Of relevance, Hegde and colleagues from the National Cancer Institute found CSF analysis by flow cytometry to be significantly more sensitive than routine cytology in identifying lymphomatous CNS involvement [15]. Among 51 newly diagnosed lymphoma patients at risk of CNS relapse, flow cytometry detected 11 (22%) cases of occult CSF involvement compared to only one by cytology (P = 0.002). Of these 11 patients, nine received aggressive intrathecal therapy. Even so, five (45%) patients relapsed in the CNS and died, suggesting that intrathecal therapy alone might not be sufficient in the treatment of CNS involvement. Interestingly, in another study from France evaluating the effectiveness of an intensive conventional chemotherapy (doxorubicin–cyclophosphamide–vindesine–bleomycin–prednisone (ACVBP) regimen) compared to standard CHOP in patients with poor-prognosis aggressive non-Hodgkin lymphoma, significantly fewer CNS progressions or relapsed occurred in the ACVBP group (9 out of 323) compared to the CHOP group (26 out of 312). Of note, in the ACVBP regimen, CNS prophylaxis consisted of four intrathecal injections of methotrexate during induction followed by two consolidative courses of high-dose intravenous methotrexate [16]. Taken together, these data suggest that early detection of occult CNS disease via a more sensitive test is needed and perhaps systemic administration of chemotherapy such as high-dose methotrexate might be more efficacious than intraventricular/intrathecal administration in preventing relapse. Both strategies should be explored further.

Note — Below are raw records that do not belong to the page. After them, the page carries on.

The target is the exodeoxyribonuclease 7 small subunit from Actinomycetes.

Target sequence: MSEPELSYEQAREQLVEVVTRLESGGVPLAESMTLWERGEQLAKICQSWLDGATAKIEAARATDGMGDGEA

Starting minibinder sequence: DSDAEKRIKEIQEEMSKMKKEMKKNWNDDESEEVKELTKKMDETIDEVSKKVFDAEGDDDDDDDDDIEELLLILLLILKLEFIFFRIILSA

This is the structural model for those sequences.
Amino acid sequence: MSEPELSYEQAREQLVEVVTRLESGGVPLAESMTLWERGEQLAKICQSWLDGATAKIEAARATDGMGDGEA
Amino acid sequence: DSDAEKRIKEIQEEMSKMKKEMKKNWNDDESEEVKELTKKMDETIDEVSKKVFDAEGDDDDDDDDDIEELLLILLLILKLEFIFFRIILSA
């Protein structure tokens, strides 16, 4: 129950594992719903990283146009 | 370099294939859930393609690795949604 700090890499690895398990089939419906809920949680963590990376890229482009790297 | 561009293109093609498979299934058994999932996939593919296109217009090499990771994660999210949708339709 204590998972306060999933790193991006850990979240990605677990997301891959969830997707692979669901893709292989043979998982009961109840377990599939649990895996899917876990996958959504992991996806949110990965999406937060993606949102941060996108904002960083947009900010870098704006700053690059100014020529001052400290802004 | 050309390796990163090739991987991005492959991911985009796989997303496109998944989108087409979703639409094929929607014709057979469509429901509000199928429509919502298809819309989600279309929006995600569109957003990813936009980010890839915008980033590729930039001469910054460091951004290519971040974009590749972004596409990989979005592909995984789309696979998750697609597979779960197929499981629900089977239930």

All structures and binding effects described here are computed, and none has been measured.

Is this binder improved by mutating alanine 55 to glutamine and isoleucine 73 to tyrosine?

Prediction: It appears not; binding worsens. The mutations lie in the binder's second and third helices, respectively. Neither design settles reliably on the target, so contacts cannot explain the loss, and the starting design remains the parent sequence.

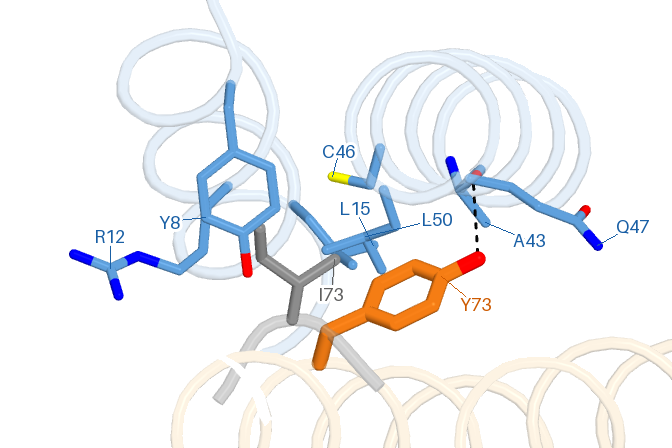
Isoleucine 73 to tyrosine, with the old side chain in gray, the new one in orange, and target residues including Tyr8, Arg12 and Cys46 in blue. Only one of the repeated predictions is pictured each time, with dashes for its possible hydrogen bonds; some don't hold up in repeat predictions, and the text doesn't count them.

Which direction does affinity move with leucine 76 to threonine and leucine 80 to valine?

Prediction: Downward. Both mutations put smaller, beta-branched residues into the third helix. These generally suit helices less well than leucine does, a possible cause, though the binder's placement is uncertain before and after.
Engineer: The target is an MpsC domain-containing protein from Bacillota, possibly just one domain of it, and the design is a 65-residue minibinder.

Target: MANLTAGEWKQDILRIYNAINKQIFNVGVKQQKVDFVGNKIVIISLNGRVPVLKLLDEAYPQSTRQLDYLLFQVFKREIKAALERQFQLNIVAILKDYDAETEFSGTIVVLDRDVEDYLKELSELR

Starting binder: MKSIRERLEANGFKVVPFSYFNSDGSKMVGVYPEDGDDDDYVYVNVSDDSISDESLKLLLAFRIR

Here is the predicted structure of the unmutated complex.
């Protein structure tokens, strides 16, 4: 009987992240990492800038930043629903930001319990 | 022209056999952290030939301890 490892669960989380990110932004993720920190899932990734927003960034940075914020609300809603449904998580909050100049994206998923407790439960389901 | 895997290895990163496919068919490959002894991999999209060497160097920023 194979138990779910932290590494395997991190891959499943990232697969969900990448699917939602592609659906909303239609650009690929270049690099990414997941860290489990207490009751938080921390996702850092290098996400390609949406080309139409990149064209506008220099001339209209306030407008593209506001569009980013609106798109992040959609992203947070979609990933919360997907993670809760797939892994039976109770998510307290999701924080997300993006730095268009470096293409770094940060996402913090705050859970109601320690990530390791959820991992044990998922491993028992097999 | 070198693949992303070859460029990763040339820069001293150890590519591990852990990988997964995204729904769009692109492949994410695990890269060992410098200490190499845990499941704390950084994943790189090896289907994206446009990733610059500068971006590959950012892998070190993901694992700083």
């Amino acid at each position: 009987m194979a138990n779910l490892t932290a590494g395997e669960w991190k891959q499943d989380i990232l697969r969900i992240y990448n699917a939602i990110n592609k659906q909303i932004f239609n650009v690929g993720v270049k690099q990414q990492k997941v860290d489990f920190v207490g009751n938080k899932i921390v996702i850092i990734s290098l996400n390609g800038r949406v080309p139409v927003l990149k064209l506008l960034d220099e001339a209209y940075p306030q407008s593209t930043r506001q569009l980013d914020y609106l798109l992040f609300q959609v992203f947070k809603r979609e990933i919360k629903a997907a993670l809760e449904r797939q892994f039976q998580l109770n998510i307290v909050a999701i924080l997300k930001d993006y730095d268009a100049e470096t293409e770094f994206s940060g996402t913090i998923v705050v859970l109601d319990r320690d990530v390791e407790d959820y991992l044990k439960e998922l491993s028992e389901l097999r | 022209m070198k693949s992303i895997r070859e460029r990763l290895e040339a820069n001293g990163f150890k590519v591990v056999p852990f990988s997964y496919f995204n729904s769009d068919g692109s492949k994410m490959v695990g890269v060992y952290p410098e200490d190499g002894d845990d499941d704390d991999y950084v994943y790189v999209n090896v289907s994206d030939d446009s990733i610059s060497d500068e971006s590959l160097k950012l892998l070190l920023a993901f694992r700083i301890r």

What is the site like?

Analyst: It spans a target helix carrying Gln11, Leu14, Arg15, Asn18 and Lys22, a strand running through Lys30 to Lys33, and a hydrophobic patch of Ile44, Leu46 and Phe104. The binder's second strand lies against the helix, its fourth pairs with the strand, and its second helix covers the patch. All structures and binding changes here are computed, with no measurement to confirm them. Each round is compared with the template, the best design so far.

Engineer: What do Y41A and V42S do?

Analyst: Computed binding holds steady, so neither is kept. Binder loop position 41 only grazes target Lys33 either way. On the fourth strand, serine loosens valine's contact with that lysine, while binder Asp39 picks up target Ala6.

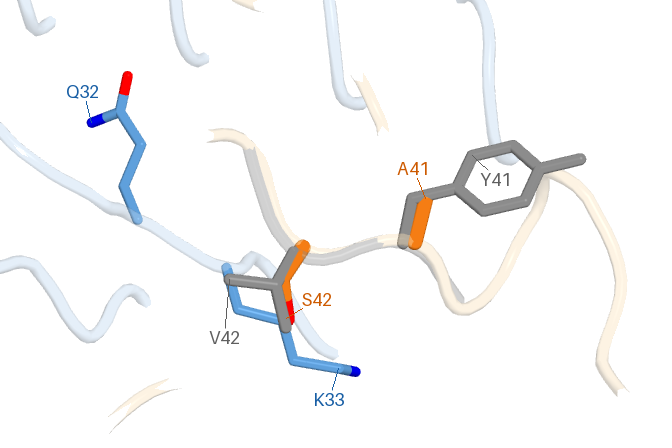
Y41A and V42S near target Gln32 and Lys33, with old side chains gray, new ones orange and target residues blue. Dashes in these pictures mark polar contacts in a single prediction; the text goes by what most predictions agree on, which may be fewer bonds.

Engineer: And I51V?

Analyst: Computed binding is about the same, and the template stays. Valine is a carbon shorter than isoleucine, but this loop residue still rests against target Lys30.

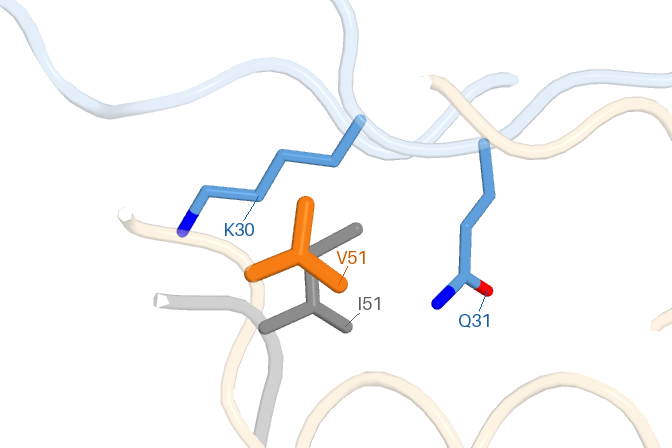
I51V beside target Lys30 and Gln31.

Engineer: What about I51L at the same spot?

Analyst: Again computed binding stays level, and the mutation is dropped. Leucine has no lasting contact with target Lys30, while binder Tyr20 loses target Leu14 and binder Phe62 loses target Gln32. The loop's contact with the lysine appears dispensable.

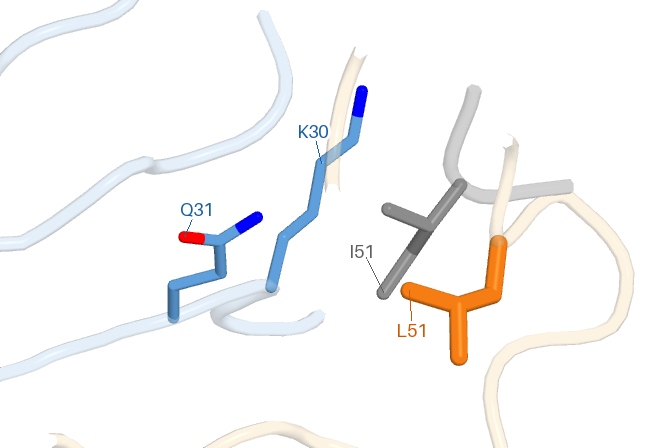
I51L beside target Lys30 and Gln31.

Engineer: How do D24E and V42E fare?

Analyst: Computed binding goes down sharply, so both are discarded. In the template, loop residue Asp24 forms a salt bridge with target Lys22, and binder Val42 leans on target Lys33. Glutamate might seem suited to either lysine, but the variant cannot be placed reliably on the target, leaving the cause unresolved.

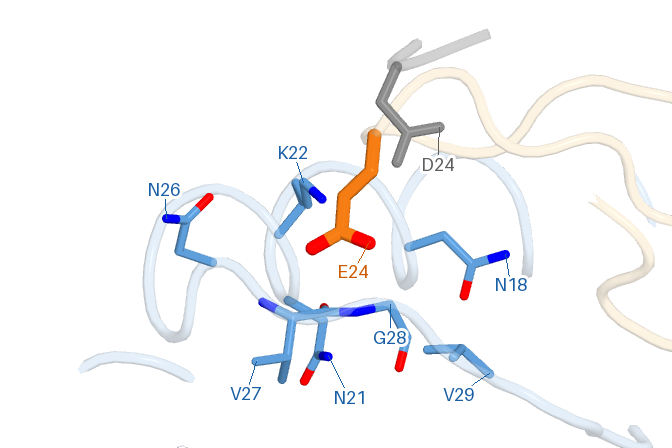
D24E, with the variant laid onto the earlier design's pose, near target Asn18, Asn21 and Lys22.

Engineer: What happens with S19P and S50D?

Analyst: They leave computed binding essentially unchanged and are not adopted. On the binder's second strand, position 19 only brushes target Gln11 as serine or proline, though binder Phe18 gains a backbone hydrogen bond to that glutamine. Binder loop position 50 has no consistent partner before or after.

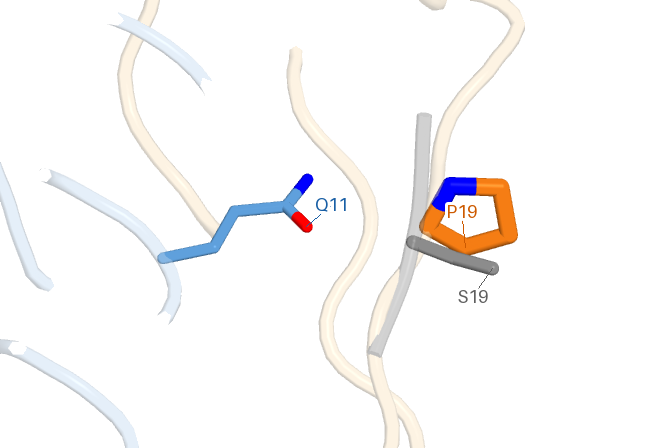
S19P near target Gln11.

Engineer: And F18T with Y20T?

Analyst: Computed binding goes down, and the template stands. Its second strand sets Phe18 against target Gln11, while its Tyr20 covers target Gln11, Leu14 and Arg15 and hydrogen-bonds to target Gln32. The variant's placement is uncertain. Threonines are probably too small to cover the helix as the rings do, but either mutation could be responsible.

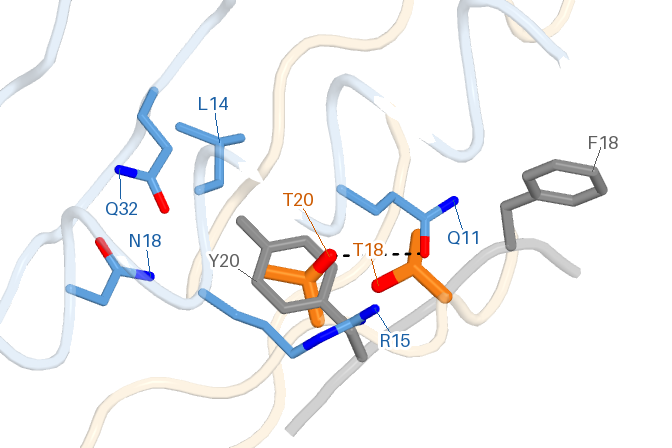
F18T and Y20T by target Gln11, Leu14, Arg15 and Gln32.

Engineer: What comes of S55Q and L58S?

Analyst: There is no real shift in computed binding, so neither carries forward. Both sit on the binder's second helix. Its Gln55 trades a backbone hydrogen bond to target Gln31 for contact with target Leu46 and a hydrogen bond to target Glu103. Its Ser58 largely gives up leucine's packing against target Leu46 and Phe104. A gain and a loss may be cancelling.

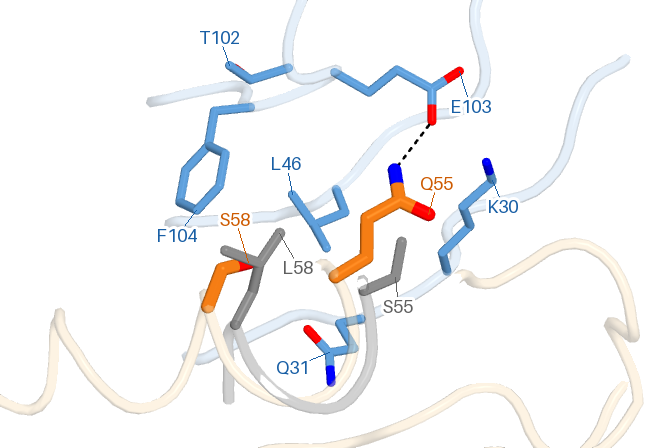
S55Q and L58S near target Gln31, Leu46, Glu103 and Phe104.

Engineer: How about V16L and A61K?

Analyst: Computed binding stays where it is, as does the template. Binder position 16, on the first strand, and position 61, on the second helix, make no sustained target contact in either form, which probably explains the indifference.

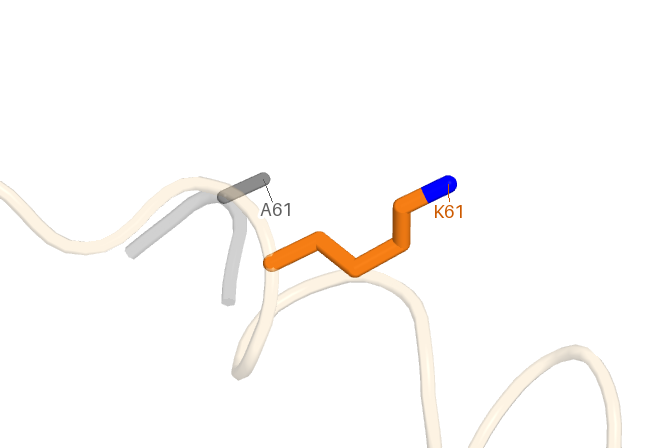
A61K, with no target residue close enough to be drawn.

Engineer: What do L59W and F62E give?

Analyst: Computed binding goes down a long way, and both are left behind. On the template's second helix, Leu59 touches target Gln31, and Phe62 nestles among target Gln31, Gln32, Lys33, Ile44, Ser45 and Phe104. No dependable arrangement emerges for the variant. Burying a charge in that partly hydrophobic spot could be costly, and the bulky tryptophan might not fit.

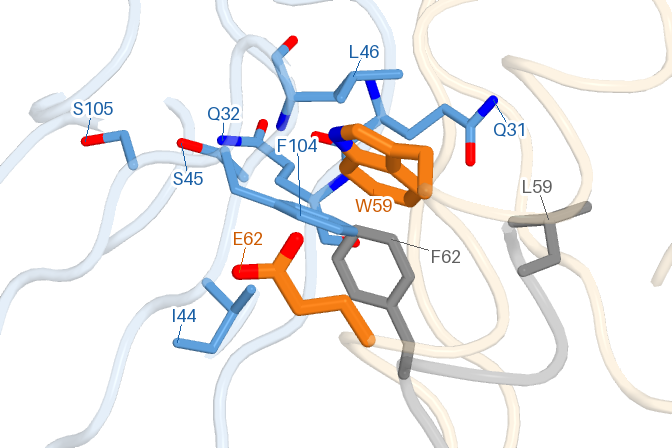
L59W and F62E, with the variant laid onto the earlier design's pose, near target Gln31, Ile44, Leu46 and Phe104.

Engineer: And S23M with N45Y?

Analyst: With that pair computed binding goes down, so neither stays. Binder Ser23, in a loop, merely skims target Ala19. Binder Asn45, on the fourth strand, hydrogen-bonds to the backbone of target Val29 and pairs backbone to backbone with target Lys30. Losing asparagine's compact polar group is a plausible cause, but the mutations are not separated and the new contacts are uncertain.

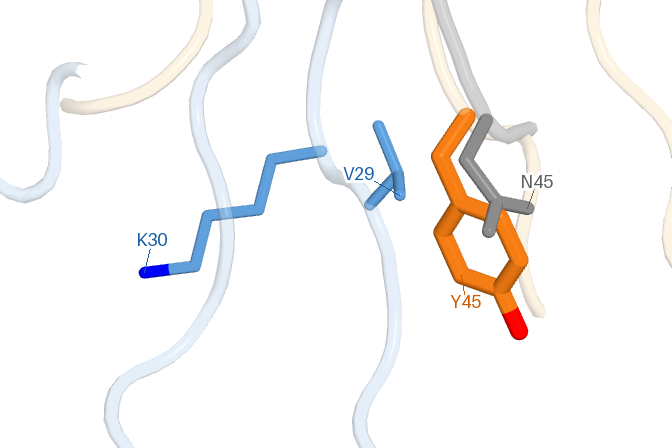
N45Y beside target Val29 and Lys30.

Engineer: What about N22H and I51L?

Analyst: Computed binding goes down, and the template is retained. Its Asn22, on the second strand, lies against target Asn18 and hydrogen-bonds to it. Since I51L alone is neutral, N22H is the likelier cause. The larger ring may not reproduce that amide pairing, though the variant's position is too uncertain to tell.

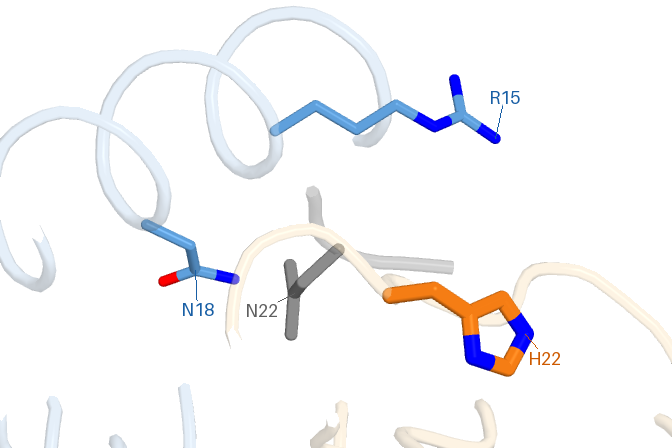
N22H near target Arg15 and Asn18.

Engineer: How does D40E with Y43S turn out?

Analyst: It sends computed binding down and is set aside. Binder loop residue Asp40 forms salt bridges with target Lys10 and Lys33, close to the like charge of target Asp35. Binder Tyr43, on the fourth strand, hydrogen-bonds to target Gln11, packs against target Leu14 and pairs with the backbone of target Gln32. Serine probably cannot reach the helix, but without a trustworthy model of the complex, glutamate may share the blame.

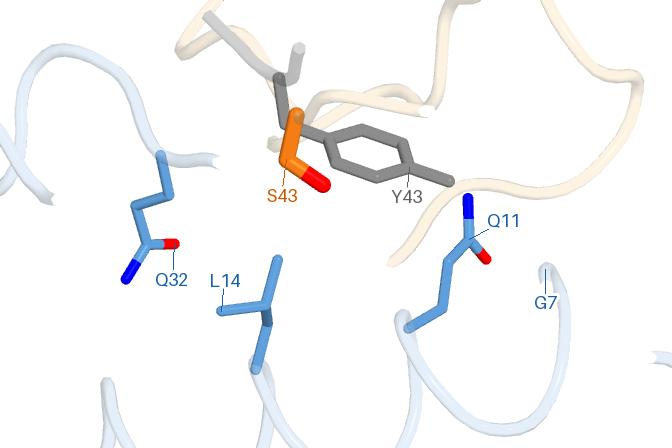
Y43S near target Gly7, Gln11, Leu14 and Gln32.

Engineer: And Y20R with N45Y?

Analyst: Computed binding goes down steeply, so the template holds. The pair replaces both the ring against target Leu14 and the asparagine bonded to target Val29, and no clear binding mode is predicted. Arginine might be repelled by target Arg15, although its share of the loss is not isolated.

There is some suggestion that prophylactic cranial irradiation seems to result in a lower incidence of CNS relapse when incorporated into the treatment regimen of adult lymphoblastic lymphoma. Gokbuget and Hoelzer found that combination of cranial irradiation, systemic high-dose chemotherapy, and intrathecal therapy produced a CNS relapse rate of only 5% with a higher rate of relapse detected when cranial irradiation was omitted [17, 18]. Its role, however, in DLBCL remains doubtful. A combined analysis evaluating the efficacy of either intrathecal therapy or cranial irradiation resulted in similar CNS relapse rates between patients who received prophylaxis (2.8%) vs. patients who did not (3.6%; P = 0.74) [7].

The predictive risk factors for CNS relapse in this study were consistent with previous reports [16]. Our study showed ECOG performance status >1, >1 extranodal sites of involvement, bone marrow involvement, kidney involvement, liver involvement, B symptoms, and stage IV disease remained predictive of CNS relapse in patients treated R-CHOP at presentation. Consistent with Villa et al. [1], presence of renal involvement seemed to confer an especially high risk of CNS recurrence. It remains unknown whether the incidence of CNS relapse itself is increased in different genetic subtypes of DLBCL. Moving forward, incorporation of gene expression/microarray analysis in addition to clinical parameters could potentially aid in identifying patients at risk of CNS relapse.

Our study has several limitations and weaknesses. It is a retrospective study with its inherent confounders and biases. We attempted to evaluate the difference in CNS relapse between patients who received CHOP chemotherapy and R-CHOP chemotherapy in this study. The main difference between the two groups of patients was the period during which they were treated. The obvious difference in follow-up time between the two groups (5.4 vs. 2.7 years) needs to be emphasized as it is subjected to further bias. However, the median time to CNS relapse was found to be 0.56 year, perhaps attenuating this difference.

In conclusion, CNS relapse in DLBCL while uncommon portends a poor prognosis. Despite the additional survival benefit from rituximab in DLBCL across all risk groups, its efficacy in preventing CNS relapse appears to be limited. Efforts should be concentrated in better identification of occult CNS involvement, and better prophylactic strategies should be evaluated.